> PROBLEM TO SOLVE:
Print out the data below in full and exactly, skipping the pictures.
────────
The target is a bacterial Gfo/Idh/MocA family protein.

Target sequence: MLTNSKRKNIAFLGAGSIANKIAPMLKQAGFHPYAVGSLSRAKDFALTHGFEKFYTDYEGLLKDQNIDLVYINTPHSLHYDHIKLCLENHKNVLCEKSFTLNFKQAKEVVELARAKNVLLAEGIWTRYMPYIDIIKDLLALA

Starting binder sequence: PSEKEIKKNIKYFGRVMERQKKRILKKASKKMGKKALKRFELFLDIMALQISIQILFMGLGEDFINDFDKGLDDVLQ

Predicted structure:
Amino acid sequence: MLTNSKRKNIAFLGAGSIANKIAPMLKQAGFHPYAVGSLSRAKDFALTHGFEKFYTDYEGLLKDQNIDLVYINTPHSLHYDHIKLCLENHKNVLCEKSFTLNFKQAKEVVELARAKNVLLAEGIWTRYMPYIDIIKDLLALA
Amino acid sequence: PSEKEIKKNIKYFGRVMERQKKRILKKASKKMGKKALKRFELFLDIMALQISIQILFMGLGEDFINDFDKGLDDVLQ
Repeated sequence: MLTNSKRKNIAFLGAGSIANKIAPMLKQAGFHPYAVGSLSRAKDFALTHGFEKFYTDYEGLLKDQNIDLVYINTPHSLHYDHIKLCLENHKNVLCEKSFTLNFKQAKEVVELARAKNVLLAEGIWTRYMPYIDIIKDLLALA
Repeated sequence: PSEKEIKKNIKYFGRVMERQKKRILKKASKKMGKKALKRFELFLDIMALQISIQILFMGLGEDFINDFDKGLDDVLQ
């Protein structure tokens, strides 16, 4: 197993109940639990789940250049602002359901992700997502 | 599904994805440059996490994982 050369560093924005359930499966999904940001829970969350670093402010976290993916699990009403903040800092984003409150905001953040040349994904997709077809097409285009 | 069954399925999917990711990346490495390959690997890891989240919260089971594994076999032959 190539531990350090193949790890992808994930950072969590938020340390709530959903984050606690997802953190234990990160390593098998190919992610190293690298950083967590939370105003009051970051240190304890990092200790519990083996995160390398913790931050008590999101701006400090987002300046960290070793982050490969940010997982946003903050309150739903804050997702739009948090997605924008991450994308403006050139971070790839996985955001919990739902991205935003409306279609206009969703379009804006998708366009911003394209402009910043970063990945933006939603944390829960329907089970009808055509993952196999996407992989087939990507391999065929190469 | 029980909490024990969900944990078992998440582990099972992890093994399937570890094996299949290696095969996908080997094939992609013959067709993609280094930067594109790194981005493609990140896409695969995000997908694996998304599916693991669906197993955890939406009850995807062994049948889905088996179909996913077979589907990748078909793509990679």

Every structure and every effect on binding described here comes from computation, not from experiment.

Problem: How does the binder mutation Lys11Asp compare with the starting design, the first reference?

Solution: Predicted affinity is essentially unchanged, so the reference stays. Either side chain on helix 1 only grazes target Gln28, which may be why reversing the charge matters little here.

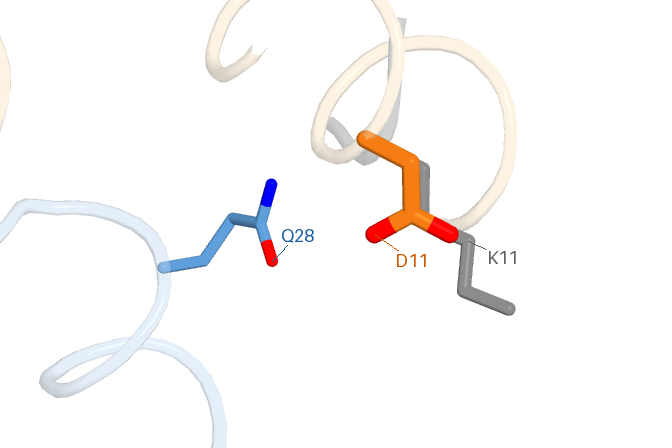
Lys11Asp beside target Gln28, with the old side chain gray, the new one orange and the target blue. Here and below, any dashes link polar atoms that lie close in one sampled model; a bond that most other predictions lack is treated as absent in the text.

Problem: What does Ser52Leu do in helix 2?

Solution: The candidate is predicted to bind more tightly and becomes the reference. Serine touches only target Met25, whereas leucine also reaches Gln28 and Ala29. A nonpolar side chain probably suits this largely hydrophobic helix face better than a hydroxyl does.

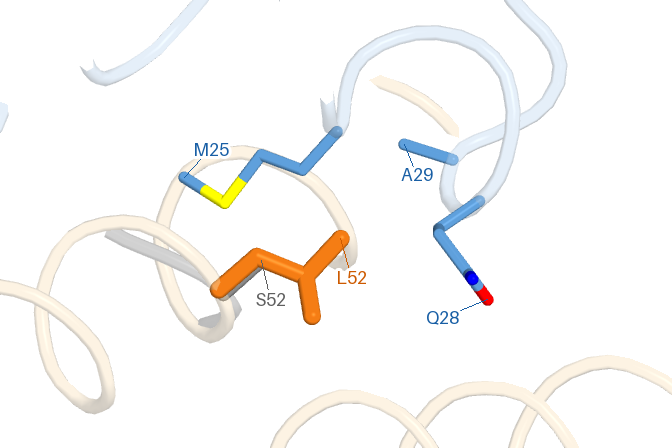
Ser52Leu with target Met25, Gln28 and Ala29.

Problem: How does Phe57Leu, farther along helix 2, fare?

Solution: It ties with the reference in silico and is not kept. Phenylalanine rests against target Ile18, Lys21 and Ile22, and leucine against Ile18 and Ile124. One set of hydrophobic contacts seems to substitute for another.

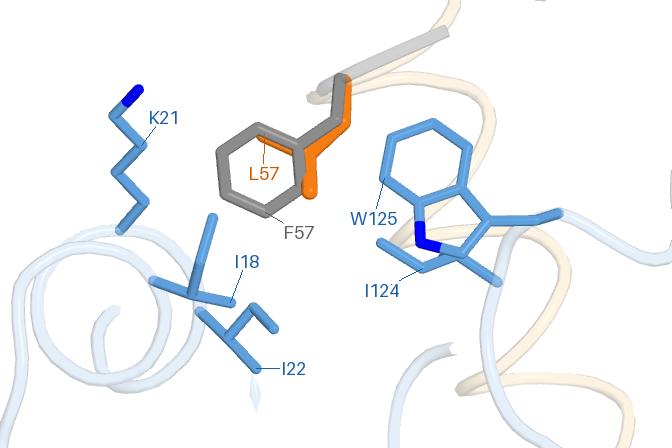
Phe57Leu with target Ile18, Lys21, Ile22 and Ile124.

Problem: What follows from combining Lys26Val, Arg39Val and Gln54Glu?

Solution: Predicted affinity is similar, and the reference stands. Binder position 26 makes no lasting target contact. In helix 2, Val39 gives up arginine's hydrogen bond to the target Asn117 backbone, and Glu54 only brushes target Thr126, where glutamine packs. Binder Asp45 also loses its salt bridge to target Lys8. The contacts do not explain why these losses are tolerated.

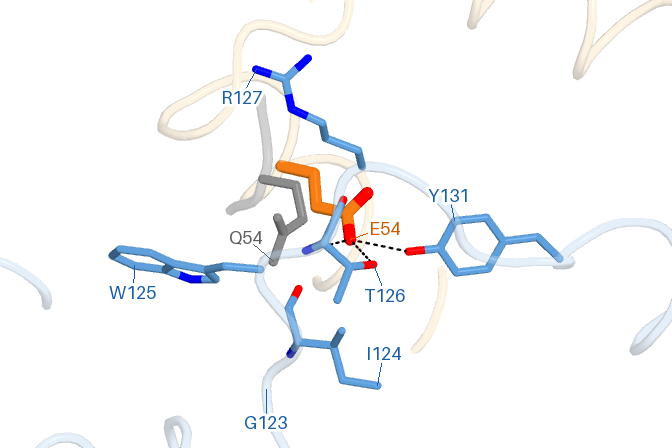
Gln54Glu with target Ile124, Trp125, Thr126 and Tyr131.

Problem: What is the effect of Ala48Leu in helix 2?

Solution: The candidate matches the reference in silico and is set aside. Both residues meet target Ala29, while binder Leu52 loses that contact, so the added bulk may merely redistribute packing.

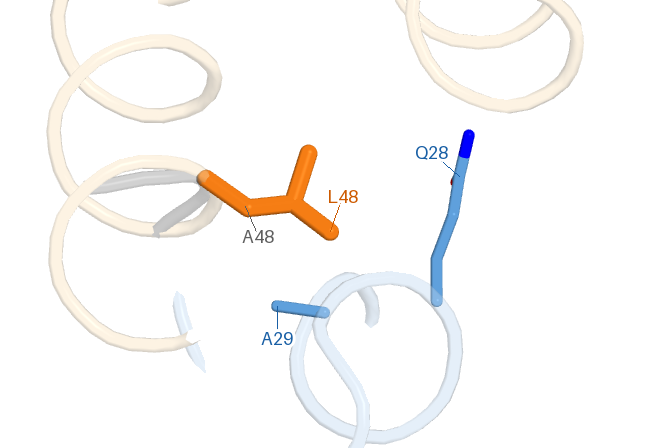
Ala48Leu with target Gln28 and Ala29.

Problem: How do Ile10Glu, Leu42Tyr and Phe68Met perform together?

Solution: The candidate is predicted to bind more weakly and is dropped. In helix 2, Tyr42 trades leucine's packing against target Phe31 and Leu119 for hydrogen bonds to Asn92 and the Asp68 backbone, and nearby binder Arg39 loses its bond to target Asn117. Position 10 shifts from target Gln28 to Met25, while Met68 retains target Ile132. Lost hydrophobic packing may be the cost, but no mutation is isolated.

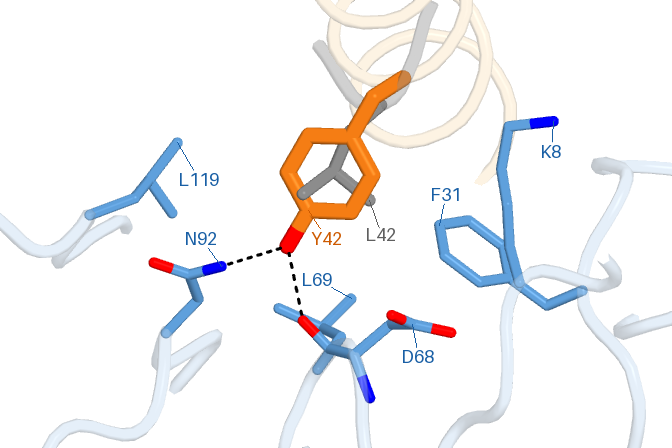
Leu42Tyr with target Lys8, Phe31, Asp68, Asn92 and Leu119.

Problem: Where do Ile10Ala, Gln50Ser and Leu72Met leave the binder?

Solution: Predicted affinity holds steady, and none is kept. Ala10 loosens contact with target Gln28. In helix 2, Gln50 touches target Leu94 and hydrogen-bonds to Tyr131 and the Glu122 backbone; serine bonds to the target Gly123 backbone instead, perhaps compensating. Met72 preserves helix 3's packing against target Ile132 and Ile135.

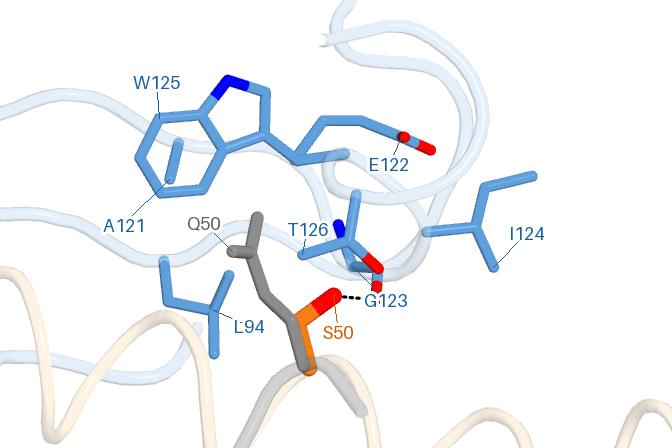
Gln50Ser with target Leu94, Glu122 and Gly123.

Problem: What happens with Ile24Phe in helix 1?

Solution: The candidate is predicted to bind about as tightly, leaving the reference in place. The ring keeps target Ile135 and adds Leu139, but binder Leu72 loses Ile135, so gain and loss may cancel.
────────
> RESULT OF THIS TASK:
The target is a bacterial Gfo/Idh/MocA family protein.

Target sequence: MLTNSKRKNIAFLGAGSIANKIAPMLKQAGFHPYAVGSLSRAKDFALTHGFEKFYTDYEGLLKDQNIDLVYINTPHSLHYDHIKLCLENHKNVLCEKSFTLNFKQAKEVVELARAKNVLLAEGIWTRYMPYIDIIKDLLALA

Starting binder sequence: PSEKEIKKNIKYFGRVMERQKKRILKKASKKMGKKALKRFELFLDIMALQISIQILFMGLGEDFINDFDKGLDDVLQ

Predicted structure:
Amino acid sequence: MLTNSKRKNIAFLGAGSIANKIAPMLKQAGFHPYAVGSLSRAKDFALTHGFEKFYTDYEGLLKDQNIDLVYINTPHSLHYDHIKLCLENHKNVLCEKSFTLNFKQAKEVVELARAKNVLLAEGIWTRYMPYIDIIKDLLALA
Amino acid sequence: PSEKEIKKNIKYFGRVMERQKKRILKKASKKMGKKALKRFELFLDIMALQISIQILFMGLGEDFINDFDKGLDDVLQ
Repeated sequence: MLTNSKRKNIAFLGAGSIANKIAPMLKQAGFHPYAVGSLSRAKDFALTHGFEKFYTDYEGLLKDQNIDLVYINTPHSLHYDHIKLCLENHKNVLCEKSFTLNFKQAKEVVELARAKNVLLAEGIWTRYMPYIDIIKDLLALA
Repeated sequence: PSEKEIKKNIKYFGRVMERQKKRILKKASKKMGKKALKRFELFLDIMALQISIQILFMGLGEDFINDFDKGLDDVLQ
């Protein structure tokens, strides 16, 4: 197993109940639990789940250049602002359901992700997502 | 599904994805440059996490994982 050369560093924005359930499966999904940001829970969350670093402010976290993916699990009403903040800092984003409150905001953040040349994904997709077809097409285009 | 069954399925999917990711990346490495390959690997890891989240919260089971594994076999032959 190539531990350090193949790890992808994930950072969590938020340390709530959903984050606690997802953190234990990160390593098998190919992610190293690298950083967590939370105003009051970051240190304890990092200790519990083996995160390398913790931050008590999101701006400090987002300046960290070793982050490969940010997982946003903050309150739903804050997702739009948090997605924008991450994308403006050139971070790839996985955001919990739902991205935003409306279609206009969703379009804006998708366009911003394209402009910043970063990945933006939603944390829960329907089970009808055509993952196999996407992989087939990507391999065929190469 | 029980909490024990969900944990078992998440582990099972992890093994399937570890094996299949290696095969996908080997094939992609013959067709993609280094930067594109790194981005493609990140896409695969995000997908694996998304599916693991669906197993955890939406009850995807062994049948889905088996179909996913077979589907990748078909793509990679």

Every structure and every effect on binding described here comes from computation, not from experiment.

Problem: How does the binder mutation Lys11Asp compare with the starting design, the first reference?

Solution: Predicted affinity is essentially unchanged, so the reference stays. Either side chain on helix 1 only grazes target Gln28, which may be why reversing the charge matters little here.

Lys11Asp beside target Gln28, with the old side chain gray, the new one orange and the target blue. Here and below, any dashes link polar atoms that lie close in one sampled model; a bond that most other predictions lack is treated as absent in the text.

Problem: What does Ser52Leu do in helix 2?

Solution: The candidate is predicted to bind more tightly and becomes the reference. Serine touches only target Met25, whereas leucine also reaches Gln28 and Ala29. A nonpolar side chain probably suits this largely hydrophobic helix face better than a hydroxyl does.

Ser52Leu with target Met25, Gln28 and Ala29.

Problem: How does Phe57Leu, farther along helix 2, fare?

Solution: It ties with the reference in silico and is not kept. Phenylalanine rests against target Ile18, Lys21 and Ile22, and leucine against Ile18 and Ile124. One set of hydrophobic contacts seems to substitute for another.

Phe57Leu with target Ile18, Lys21, Ile22 and Ile124.

Problem: What follows from combining Lys26Val, Arg39Val and Gln54Glu?

Solution: Predicted affinity is similar, and the reference stands. Binder position 26 makes no lasting target contact. In helix 2, Val39 gives up arginine's hydrogen bond to the target Asn117 backbone, and Glu54 only brushes target Thr126, where glutamine packs. Binder Asp45 also loses its salt bridge to target Lys8. The contacts do not explain why these losses are tolerated.

Gln54Glu with target Ile124, Trp125, Thr126 and Tyr131.

Problem: What is the effect of Ala48Leu in helix 2?

Solution: The candidate matches the reference in silico and is set aside. Both residues meet target Ala29, while binder Leu52 loses that contact, so the added bulk may merely redistribute packing.

Ala48Leu with target Gln28 and Ala29.

Problem: How do Ile10Glu, Leu42Tyr and Phe68Met perform together?

Solution: The candidate is predicted to bind more weakly and is dropped. In helix 2, Tyr42 trades leucine's packing against target Phe31 and Leu119 for hydrogen bonds to Asn92 and the Asp68 backbone, and nearby binder Arg39 loses its bond to target Asn117. Position 10 shifts from target Gln28 to Met25, while Met68 retains target Ile132. Lost hydrophobic packing may be the cost, but no mutation is isolated.

Leu42Tyr with target Lys8, Phe31, Asp68, Asn92 and Leu119.

Problem: Where do Ile10Ala, Gln50Ser and Leu72Met leave the binder?

Solution: Predicted affinity holds steady, and none is kept. Ala10 loosens contact with target Gln28. In helix 2, Gln50 touches target Leu94 and hydrogen-bonds to Tyr131 and the Glu122 backbone; serine bonds to the target Gly123 backbone instead, perhaps compensating. Met72 preserves helix 3's packing against target Ile132 and Ile135.

Gln50Ser with target Leu94, Glu122 and Gly123.

Problem: What happens with Ile24Phe in helix 1?

Solution: The candidate is predicted to bind about as tightly, leaving the reference in place. The ring keeps target Ile135 and adds Leu139, but binder Leu72 loses Ile135, so gain and loss may cancel.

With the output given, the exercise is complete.